* [What is being asked] In your copy of the data, keep every word exact and include no pictures.
START Input material
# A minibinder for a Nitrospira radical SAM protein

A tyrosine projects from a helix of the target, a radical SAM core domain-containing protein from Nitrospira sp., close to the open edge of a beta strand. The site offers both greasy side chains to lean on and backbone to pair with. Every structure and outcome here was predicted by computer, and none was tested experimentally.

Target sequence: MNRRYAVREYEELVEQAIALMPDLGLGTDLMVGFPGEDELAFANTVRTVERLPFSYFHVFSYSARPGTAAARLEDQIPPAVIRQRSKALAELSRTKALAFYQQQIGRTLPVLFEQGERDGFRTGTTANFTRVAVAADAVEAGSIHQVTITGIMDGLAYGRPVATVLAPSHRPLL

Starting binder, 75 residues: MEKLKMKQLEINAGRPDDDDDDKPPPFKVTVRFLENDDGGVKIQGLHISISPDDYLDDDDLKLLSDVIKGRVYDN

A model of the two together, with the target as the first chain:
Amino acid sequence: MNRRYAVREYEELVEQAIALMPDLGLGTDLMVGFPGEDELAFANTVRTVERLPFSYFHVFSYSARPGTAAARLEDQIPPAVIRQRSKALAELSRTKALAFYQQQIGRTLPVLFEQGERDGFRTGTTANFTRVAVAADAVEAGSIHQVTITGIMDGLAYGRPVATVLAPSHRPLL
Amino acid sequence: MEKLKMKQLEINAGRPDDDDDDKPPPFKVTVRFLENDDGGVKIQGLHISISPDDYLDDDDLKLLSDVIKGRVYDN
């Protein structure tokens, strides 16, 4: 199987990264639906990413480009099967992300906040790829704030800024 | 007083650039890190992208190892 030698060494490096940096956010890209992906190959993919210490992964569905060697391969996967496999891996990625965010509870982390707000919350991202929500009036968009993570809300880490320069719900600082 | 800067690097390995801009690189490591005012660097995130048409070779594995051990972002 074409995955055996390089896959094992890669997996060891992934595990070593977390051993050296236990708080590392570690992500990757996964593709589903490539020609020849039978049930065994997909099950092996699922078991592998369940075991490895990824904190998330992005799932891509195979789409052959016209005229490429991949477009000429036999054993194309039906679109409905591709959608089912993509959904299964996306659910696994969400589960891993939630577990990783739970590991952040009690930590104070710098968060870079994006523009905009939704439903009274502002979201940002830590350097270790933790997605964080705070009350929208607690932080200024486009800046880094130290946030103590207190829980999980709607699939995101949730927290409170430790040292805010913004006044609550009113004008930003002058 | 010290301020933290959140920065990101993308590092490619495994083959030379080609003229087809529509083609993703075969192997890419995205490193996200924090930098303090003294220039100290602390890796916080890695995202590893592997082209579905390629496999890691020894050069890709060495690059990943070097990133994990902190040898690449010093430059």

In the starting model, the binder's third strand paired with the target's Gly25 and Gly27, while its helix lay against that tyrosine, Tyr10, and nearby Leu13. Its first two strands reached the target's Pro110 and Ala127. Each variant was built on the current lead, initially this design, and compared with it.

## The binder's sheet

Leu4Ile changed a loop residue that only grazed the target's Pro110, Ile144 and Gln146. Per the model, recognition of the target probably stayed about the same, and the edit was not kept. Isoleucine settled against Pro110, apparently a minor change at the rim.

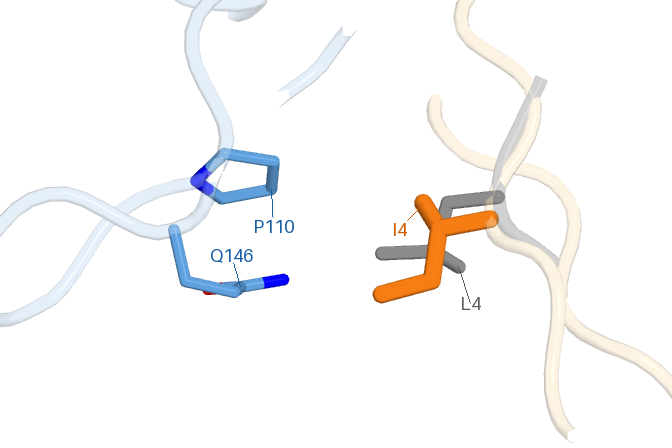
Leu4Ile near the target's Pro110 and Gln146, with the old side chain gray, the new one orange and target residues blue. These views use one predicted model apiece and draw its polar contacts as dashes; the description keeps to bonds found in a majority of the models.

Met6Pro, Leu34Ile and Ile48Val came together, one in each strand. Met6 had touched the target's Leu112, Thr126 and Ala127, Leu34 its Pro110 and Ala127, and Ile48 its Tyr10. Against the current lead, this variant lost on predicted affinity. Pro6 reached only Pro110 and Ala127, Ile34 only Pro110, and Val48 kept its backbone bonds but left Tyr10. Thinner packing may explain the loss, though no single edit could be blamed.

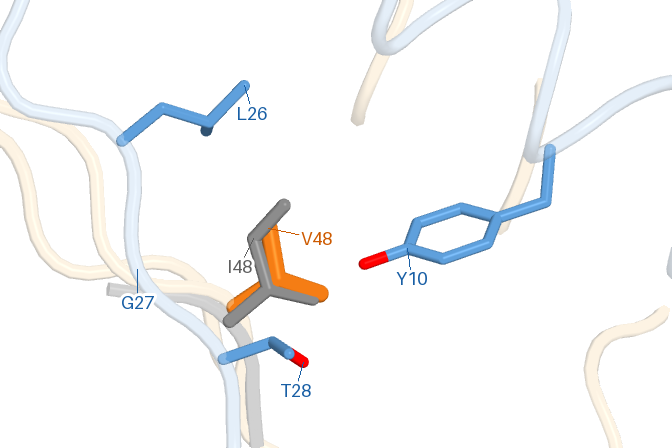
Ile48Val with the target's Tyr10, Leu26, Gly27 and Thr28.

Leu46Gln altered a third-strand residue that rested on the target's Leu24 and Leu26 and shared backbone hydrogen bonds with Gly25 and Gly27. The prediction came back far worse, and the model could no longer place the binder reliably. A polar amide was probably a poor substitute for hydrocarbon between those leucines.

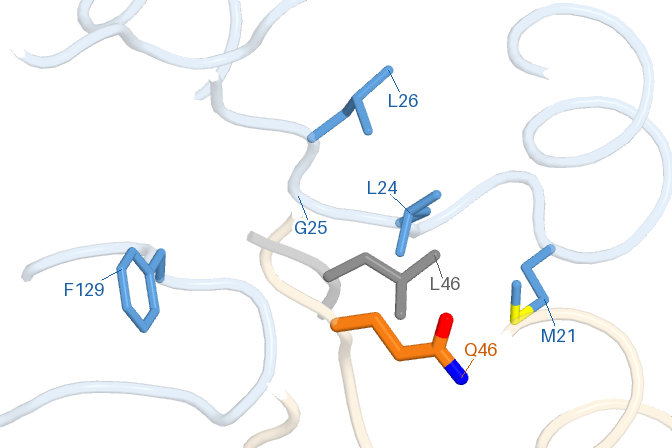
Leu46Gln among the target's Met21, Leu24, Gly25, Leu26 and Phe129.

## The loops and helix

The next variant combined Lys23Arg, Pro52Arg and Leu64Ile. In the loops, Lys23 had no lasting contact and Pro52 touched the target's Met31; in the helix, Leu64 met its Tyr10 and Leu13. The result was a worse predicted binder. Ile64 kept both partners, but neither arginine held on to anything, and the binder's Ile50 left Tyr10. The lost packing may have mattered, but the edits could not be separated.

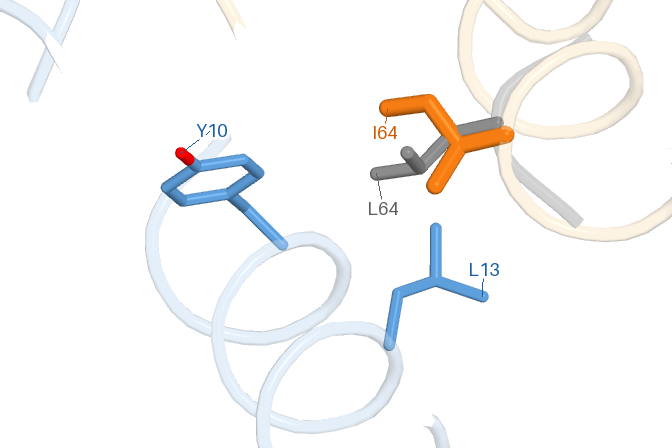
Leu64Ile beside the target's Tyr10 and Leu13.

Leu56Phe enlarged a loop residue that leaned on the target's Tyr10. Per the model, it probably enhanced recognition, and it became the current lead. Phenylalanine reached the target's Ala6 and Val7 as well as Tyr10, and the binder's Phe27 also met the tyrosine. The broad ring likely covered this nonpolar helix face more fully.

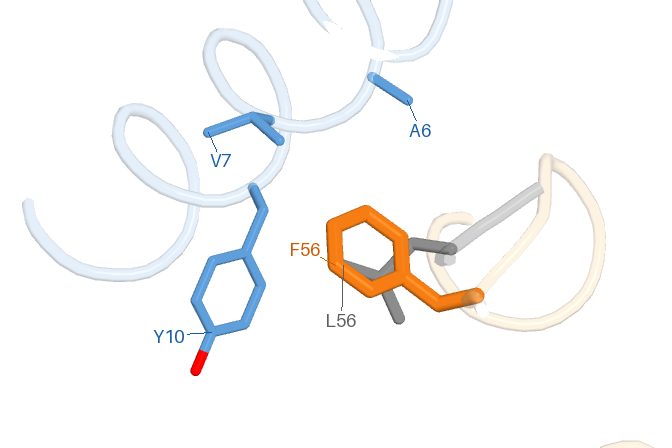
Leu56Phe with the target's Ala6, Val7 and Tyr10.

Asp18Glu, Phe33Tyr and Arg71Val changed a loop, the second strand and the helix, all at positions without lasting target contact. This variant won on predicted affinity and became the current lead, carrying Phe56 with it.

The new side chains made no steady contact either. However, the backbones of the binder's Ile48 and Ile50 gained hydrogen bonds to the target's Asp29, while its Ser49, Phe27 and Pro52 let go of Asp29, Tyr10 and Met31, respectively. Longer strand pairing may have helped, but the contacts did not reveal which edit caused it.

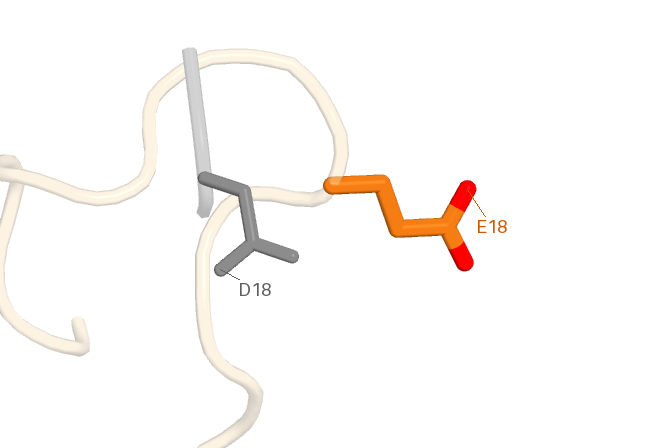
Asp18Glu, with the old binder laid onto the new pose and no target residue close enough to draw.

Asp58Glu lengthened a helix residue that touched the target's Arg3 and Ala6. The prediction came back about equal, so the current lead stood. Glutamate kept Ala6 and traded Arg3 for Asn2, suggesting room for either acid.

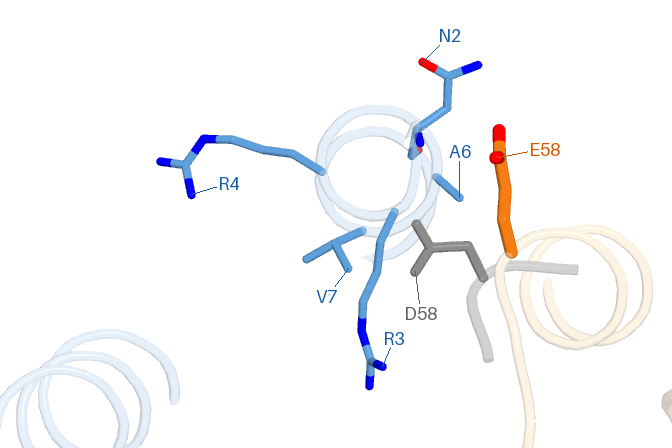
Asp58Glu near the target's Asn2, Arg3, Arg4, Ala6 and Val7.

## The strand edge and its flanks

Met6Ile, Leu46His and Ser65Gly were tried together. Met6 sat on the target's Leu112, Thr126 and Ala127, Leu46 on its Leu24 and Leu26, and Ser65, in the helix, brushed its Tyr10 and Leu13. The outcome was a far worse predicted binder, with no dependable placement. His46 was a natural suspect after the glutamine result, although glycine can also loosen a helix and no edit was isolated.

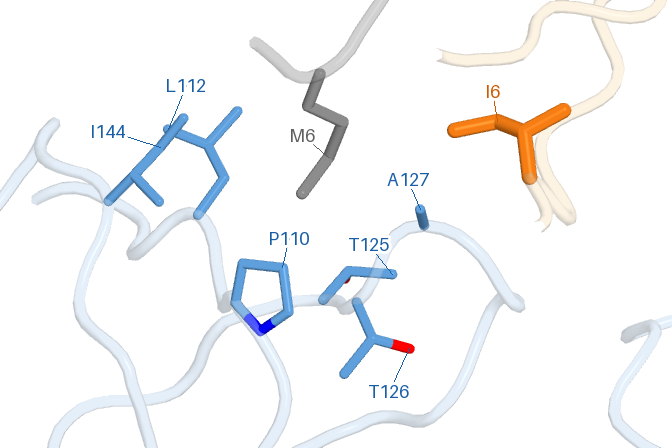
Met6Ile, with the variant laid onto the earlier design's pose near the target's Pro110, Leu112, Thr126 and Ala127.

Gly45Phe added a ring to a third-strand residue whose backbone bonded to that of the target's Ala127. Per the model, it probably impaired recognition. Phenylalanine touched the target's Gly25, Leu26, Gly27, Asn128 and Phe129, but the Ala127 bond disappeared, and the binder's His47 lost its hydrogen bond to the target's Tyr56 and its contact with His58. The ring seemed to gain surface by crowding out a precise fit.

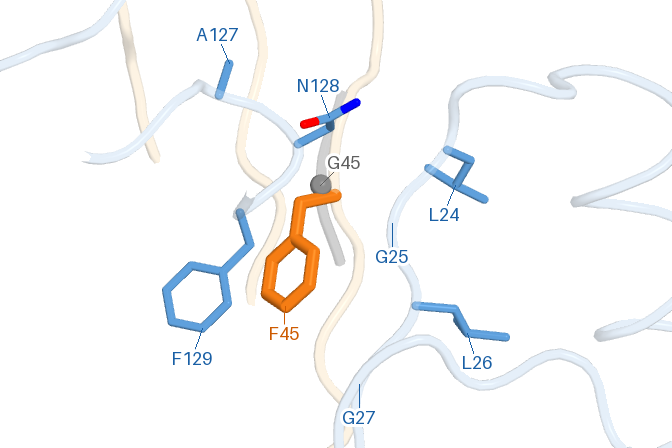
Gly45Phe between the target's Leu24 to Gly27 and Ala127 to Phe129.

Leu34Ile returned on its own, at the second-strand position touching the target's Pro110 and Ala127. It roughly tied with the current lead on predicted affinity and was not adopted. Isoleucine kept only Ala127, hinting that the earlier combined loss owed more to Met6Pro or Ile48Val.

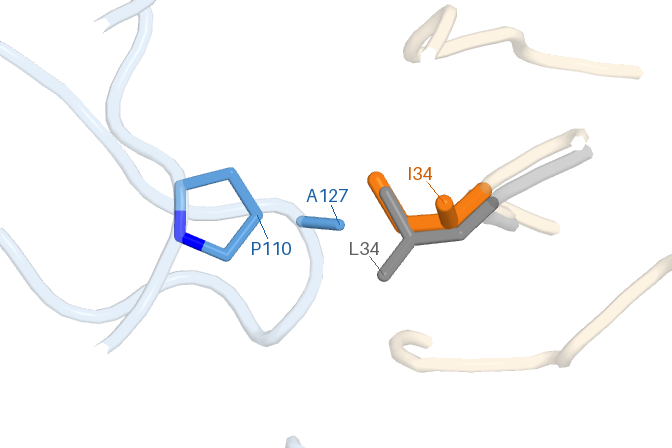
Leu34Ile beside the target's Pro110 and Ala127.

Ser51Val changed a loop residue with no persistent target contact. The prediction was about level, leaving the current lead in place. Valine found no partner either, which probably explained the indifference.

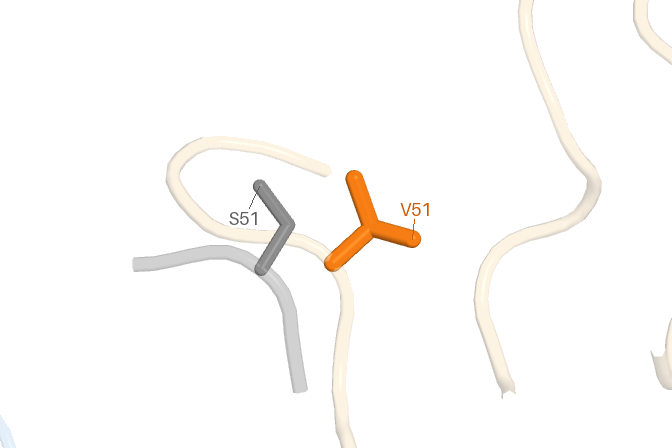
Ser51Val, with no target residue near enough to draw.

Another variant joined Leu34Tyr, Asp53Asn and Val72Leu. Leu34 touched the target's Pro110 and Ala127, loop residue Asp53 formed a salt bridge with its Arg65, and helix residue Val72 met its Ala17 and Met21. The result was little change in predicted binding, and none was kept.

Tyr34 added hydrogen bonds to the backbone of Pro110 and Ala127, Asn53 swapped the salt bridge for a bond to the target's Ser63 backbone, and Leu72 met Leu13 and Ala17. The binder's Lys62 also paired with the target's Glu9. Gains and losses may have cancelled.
END Input material
* [Solved exercise]
# A minibinder for a Nitrospira radical SAM protein

A tyrosine projects from a helix of the target, a radical SAM core domain-containing protein from Nitrospira sp., close to the open edge of a beta strand. The site offers both greasy side chains to lean on and backbone to pair with. Every structure and outcome here was predicted by computer, and none was tested experimentally.

Target sequence: MNRRYAVREYEELVEQAIALMPDLGLGTDLMVGFPGEDELAFANTVRTVERLPFSYFHVFSYSARPGTAAARLEDQIPPAVIRQRSKALAELSRTKALAFYQQQIGRTLPVLFEQGERDGFRTGTTANFTRVAVAADAVEAGSIHQVTITGIMDGLAYGRPVATVLAPSHRPLL

Starting binder, 75 residues: MEKLKMKQLEINAGRPDDDDDDKPPPFKVTVRFLENDDGGVKIQGLHISISPDDYLDDDDLKLLSDVIKGRVYDN

A model of the two together, with the target as the first chain:
Amino acid sequence: MNRRYAVREYEELVEQAIALMPDLGLGTDLMVGFPGEDELAFANTVRTVERLPFSYFHVFSYSARPGTAAARLEDQIPPAVIRQRSKALAELSRTKALAFYQQQIGRTLPVLFEQGERDGFRTGTTANFTRVAVAADAVEAGSIHQVTITGIMDGLAYGRPVATVLAPSHRPLL
Amino acid sequence: MEKLKMKQLEINAGRPDDDDDDKPPPFKVTVRFLENDDGGVKIQGLHISISPDDYLDDDDLKLLSDVIKGRVYDN
């Protein structure tokens, strides 16, 4: 199987990264639906990413480009099967992300906040790829704030800024 | 007083650039890190992208190892 030698060494490096940096956010890209992906190959993919210490992964569905060697391969996967496999891996990625965010509870982390707000919350991202929500009036968009993570809300880490320069719900600082 | 800067690097390995801009690189490591005012660097995130048409070779594995051990972002 074409995955055996390089896959094992890669997996060891992934595990070593977390051993050296236990708080590392570690992500990757996964593709589903490539020609020849039978049930065994997909099950092996699922078991592998369940075991490895990824904190998330992005799932891509195979789409052959016209005229490429991949477009000429036999054993194309039906679109409905591709959608089912993509959904299964996306659910696994969400589960891993939630577990990783739970590991952040009690930590104070710098968060870079994006523009905009939704439903009274502002979201940002830590350097270790933790997605964080705070009350929208607690932080200024486009800046880094130290946030103590207190829980999980709607699939995101949730927290409170430790040292805010913004006044609550009113004008930003002058 | 010290301020933290959140920065990101993308590092490619495994083959030379080609003229087809529509083609993703075969192997890419995205490193996200924090930098303090003294220039100290602390890796916080890695995202590893592997082209579905390629496999890691020894050069890709060495690059990943070097990133994990902190040898690449010093430059």

In the starting model, the binder's third strand paired with the target's Gly25 and Gly27, while its helix lay against that tyrosine, Tyr10, and nearby Leu13. Its first two strands reached the target's Pro110 and Ala127. Each variant was built on the current lead, initially this design, and compared with it.

## The binder's sheet

Leu4Ile changed a loop residue that only grazed the target's Pro110, Ile144 and Gln146. Per the model, recognition of the target probably stayed about the same, and the edit was not kept. Isoleucine settled against Pro110, apparently a minor change at the rim.

Leu4Ile near the target's Pro110 and Gln146, with the old side chain gray, the new one orange and target residues blue. These views use one predicted model apiece and draw its polar contacts as dashes; the description keeps to bonds found in a majority of the models.

Met6Pro, Leu34Ile and Ile48Val came together, one in each strand. Met6 had touched the target's Leu112, Thr126 and Ala127, Leu34 its Pro110 and Ala127, and Ile48 its Tyr10. Against the current lead, this variant lost on predicted affinity. Pro6 reached only Pro110 and Ala127, Ile34 only Pro110, and Val48 kept its backbone bonds but left Tyr10. Thinner packing may explain the loss, though no single edit could be blamed.

Ile48Val with the target's Tyr10, Leu26, Gly27 and Thr28.

Leu46Gln altered a third-strand residue that rested on the target's Leu24 and Leu26 and shared backbone hydrogen bonds with Gly25 and Gly27. The prediction came back far worse, and the model could no longer place the binder reliably. A polar amide was probably a poor substitute for hydrocarbon between those leucines.

Leu46Gln among the target's Met21, Leu24, Gly25, Leu26 and Phe129.

## The loops and helix

The next variant combined Lys23Arg, Pro52Arg and Leu64Ile. In the loops, Lys23 had no lasting contact and Pro52 touched the target's Met31; in the helix, Leu64 met its Tyr10 and Leu13. The result was a worse predicted binder. Ile64 kept both partners, but neither arginine held on to anything, and the binder's Ile50 left Tyr10. The lost packing may have mattered, but the edits could not be separated.

Leu64Ile beside the target's Tyr10 and Leu13.

Leu56Phe enlarged a loop residue that leaned on the target's Tyr10. Per the model, it probably enhanced recognition, and it became the current lead. Phenylalanine reached the target's Ala6 and Val7 as well as Tyr10, and the binder's Phe27 also met the tyrosine. The broad ring likely covered this nonpolar helix face more fully.

Leu56Phe with the target's Ala6, Val7 and Tyr10.

Asp18Glu, Phe33Tyr and Arg71Val changed a loop, the second strand and the helix, all at positions without lasting target contact. This variant won on predicted affinity and became the current lead, carrying Phe56 with it.

The new side chains made no steady contact either. However, the backbones of the binder's Ile48 and Ile50 gained hydrogen bonds to the target's Asp29, while its Ser49, Phe27 and Pro52 let go of Asp29, Tyr10 and Met31, respectively. Longer strand pairing may have helped, but the contacts did not reveal which edit caused it.

Asp18Glu, with the old binder laid onto the new pose and no target residue close enough to draw.

Asp58Glu lengthened a helix residue that touched the target's Arg3 and Ala6. The prediction came back about equal, so the current lead stood. Glutamate kept Ala6 and traded Arg3 for Asn2, suggesting room for either acid.

Asp58Glu near the target's Asn2, Arg3, Arg4, Ala6 and Val7.

## The strand edge and its flanks

Met6Ile, Leu46His and Ser65Gly were tried together. Met6 sat on the target's Leu112, Thr126 and Ala127, Leu46 on its Leu24 and Leu26, and Ser65, in the helix, brushed its Tyr10 and Leu13. The outcome was a far worse predicted binder, with no dependable placement. His46 was a natural suspect after the glutamine result, although glycine can also loosen a helix and no edit was isolated.

Met6Ile, with the variant laid onto the earlier design's pose near the target's Pro110, Leu112, Thr126 and Ala127.

Gly45Phe added a ring to a third-strand residue whose backbone bonded to that of the target's Ala127. Per the model, it probably impaired recognition. Phenylalanine touched the target's Gly25, Leu26, Gly27, Asn128 and Phe129, but the Ala127 bond disappeared, and the binder's His47 lost its hydrogen bond to the target's Tyr56 and its contact with His58. The ring seemed to gain surface by crowding out a precise fit.

Gly45Phe between the target's Leu24 to Gly27 and Ala127 to Phe129.

Leu34Ile returned on its own, at the second-strand position touching the target's Pro110 and Ala127. It roughly tied with the current lead on predicted affinity and was not adopted. Isoleucine kept only Ala127, hinting that the earlier combined loss owed more to Met6Pro or Ile48Val.

Leu34Ile beside the target's Pro110 and Ala127.

Ser51Val changed a loop residue with no persistent target contact. The prediction was about level, leaving the current lead in place. Valine found no partner either, which probably explained the indifference.

Ser51Val, with no target residue near enough to draw.

Another variant joined Leu34Tyr, Asp53Asn and Val72Leu. Leu34 touched the target's Pro110 and Ala127, loop residue Asp53 formed a salt bridge with its Arg65, and helix residue Val72 met its Ala17 and Met21. The result was little change in predicted binding, and none was kept.

Tyr34 added hydrogen bonds to the backbone of Pro110 and Ala127, Asn53 swapped the salt bridge for a bond to the target's Ser63 backbone, and Leu72 met Leu13 and Ala17. The binder's Lys62 also paired with the target's Glu9. Gains and losses may have cancelled.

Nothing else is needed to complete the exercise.